Unfortunately, IO picture is significantly more complex, includes user/kernel level buffers, many system calls and does not have a unicorn:
In fact it's much more complex than that
with numerous user and kernel space abstractions responsible for buffering, caching, prefetching, batching and other aspects responsible for efficient, reliable IO with consistent APIs hiding underlying hardware complexity. There are 2 types of complexities though:
essential, which is inherent to the domain
accidental, which is just a side-effect of the implementation
Similar to how being ignorant to underlying database and network layer backing up an API we use can lead to N+1 query problem, not recognizing block structure, prefetcher and controller cache leads to read/write amplification, corrupted data and poor performance.
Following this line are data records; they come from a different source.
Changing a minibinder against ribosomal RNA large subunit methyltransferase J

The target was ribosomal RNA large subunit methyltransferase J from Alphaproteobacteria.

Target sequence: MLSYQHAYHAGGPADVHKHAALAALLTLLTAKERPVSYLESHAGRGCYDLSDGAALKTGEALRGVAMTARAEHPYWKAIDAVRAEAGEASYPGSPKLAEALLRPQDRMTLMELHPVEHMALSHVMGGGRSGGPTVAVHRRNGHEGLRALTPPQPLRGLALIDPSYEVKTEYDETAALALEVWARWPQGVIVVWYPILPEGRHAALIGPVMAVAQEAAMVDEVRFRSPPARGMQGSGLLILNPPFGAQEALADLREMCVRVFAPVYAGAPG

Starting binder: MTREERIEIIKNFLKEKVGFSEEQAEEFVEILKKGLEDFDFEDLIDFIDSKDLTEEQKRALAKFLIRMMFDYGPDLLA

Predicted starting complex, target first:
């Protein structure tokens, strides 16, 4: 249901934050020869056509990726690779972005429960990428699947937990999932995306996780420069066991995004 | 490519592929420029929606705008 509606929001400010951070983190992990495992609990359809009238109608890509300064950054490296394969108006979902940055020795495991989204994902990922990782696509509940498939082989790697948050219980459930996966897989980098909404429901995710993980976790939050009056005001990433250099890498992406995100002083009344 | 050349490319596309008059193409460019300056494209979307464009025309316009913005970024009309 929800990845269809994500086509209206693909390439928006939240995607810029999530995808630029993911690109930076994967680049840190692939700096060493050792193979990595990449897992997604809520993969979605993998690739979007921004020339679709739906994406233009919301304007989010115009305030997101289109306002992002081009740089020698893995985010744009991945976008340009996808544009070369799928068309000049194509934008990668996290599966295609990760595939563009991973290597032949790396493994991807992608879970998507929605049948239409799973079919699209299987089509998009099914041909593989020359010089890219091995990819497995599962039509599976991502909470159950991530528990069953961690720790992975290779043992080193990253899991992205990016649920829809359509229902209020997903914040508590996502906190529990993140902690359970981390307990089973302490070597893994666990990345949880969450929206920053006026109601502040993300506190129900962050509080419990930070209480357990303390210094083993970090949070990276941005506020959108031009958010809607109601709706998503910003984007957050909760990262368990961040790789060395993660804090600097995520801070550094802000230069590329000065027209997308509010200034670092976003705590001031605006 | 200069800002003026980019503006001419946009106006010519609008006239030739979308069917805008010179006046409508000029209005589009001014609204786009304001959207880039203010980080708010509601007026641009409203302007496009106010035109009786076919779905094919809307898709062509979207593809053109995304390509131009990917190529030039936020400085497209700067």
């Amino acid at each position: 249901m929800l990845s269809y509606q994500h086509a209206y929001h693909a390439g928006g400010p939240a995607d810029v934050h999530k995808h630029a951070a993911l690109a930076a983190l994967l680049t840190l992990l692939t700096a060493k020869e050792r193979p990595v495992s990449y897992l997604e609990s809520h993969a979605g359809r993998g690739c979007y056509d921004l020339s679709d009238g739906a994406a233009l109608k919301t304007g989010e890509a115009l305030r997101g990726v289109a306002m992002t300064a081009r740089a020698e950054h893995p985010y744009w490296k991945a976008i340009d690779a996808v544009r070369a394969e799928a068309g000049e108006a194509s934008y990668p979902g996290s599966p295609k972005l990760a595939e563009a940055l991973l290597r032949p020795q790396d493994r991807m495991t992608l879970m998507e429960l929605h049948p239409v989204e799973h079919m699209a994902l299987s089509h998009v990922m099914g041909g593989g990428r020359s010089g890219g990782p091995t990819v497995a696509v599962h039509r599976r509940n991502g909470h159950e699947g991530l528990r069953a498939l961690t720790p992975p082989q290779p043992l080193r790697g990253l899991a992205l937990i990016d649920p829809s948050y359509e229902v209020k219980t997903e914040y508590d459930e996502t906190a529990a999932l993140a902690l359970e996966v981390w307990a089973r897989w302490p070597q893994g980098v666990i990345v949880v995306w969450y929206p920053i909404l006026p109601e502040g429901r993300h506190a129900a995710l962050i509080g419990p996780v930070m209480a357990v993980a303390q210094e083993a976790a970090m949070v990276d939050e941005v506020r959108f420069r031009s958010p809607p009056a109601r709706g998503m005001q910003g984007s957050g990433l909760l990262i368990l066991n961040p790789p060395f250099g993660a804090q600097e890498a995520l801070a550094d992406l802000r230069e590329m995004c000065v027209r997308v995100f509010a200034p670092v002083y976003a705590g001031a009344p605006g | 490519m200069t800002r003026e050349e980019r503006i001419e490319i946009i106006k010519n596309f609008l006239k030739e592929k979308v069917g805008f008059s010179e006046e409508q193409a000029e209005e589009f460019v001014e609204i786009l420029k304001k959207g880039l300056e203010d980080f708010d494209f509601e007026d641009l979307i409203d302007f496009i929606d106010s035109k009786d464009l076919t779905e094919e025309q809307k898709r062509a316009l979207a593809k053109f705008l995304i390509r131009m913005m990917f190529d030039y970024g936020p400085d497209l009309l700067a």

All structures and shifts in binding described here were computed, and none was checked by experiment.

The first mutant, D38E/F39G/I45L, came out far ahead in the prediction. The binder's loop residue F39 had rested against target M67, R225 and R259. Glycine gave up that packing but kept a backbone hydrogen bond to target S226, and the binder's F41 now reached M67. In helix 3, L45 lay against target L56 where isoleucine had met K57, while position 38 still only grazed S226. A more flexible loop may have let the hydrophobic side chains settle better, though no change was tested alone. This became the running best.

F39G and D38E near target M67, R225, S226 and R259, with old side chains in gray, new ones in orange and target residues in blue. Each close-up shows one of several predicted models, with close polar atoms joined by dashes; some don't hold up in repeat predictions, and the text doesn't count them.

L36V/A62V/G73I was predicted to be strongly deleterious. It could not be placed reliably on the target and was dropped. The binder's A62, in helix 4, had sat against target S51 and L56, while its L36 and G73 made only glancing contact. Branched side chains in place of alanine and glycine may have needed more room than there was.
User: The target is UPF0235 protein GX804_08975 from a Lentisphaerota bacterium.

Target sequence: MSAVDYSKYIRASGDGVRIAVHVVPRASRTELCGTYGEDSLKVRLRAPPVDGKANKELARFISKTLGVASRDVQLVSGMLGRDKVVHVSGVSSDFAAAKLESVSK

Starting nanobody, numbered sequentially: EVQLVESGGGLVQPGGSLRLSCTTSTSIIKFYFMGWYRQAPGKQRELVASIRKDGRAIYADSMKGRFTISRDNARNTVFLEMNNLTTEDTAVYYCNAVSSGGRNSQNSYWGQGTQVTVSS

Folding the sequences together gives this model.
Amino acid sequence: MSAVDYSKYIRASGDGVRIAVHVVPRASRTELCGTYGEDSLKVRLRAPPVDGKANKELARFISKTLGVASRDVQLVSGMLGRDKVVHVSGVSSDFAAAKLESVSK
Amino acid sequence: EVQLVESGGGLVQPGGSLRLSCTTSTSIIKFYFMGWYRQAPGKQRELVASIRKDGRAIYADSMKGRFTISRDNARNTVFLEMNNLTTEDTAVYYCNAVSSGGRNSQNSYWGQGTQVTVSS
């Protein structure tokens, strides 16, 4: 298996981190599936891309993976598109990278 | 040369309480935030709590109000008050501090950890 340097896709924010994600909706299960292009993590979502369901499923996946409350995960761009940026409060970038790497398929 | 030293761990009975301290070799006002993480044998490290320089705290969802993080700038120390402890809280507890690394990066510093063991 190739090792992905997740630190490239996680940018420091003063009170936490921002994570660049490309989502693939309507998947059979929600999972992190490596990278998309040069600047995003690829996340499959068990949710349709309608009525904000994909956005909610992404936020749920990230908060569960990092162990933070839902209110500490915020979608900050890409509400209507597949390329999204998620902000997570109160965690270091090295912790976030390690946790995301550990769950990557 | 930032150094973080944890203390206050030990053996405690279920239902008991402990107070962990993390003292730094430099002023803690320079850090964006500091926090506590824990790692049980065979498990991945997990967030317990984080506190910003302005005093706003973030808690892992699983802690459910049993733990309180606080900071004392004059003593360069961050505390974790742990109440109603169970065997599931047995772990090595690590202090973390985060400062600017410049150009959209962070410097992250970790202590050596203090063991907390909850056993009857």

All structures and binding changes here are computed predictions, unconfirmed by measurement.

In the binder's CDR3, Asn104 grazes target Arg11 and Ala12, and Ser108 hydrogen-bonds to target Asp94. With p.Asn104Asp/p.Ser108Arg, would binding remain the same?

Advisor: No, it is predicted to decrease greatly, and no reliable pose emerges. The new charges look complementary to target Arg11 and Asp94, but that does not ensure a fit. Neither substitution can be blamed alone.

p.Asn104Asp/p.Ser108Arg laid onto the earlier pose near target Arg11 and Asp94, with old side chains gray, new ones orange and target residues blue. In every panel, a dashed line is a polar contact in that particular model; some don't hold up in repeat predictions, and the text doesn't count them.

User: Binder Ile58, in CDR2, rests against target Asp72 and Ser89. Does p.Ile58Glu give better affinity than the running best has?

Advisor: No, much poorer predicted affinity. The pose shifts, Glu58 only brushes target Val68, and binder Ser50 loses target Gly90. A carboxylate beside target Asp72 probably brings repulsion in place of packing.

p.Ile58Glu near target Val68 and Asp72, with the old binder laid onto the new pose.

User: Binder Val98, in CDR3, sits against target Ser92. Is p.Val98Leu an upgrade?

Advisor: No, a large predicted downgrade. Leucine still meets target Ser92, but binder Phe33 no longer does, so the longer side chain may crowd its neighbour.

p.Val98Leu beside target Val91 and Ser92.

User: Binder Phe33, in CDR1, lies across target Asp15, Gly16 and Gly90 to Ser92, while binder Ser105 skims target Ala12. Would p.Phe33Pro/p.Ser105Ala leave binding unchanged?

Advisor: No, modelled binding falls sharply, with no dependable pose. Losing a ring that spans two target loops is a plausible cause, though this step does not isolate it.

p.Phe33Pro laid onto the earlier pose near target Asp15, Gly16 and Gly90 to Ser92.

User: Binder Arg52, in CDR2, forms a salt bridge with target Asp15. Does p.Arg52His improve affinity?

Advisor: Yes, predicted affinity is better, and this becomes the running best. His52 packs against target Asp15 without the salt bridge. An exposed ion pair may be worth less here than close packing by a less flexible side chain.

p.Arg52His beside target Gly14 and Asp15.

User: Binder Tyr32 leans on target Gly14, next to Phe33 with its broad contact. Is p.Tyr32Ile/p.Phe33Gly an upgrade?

As we've established before, expensive seeks result in significant performance difference between sequential and random access for magnetic tapes. Since HDDs rely on mechanical parts that negatively impact their seek timings, we expect to see speed disparity similar to magnetic tapes. But surely that's no longer the case with modern NVMe devices? Turns out, it's still the case!
But how come? SSDs no longer have any mechanical parts, so random access should no longer involve expensive seeks, so what would explain these numbers?
The short and somewhat simplified answer is block structure and difference in how HDDs and SSDs handle writes causing write amplification. While HDD’s write data on empty space, SSDs erase data first before writing new data inside Flash storage chips. This process involves data and metadata being written multiple times because Flash storage consists of data blocks and pages.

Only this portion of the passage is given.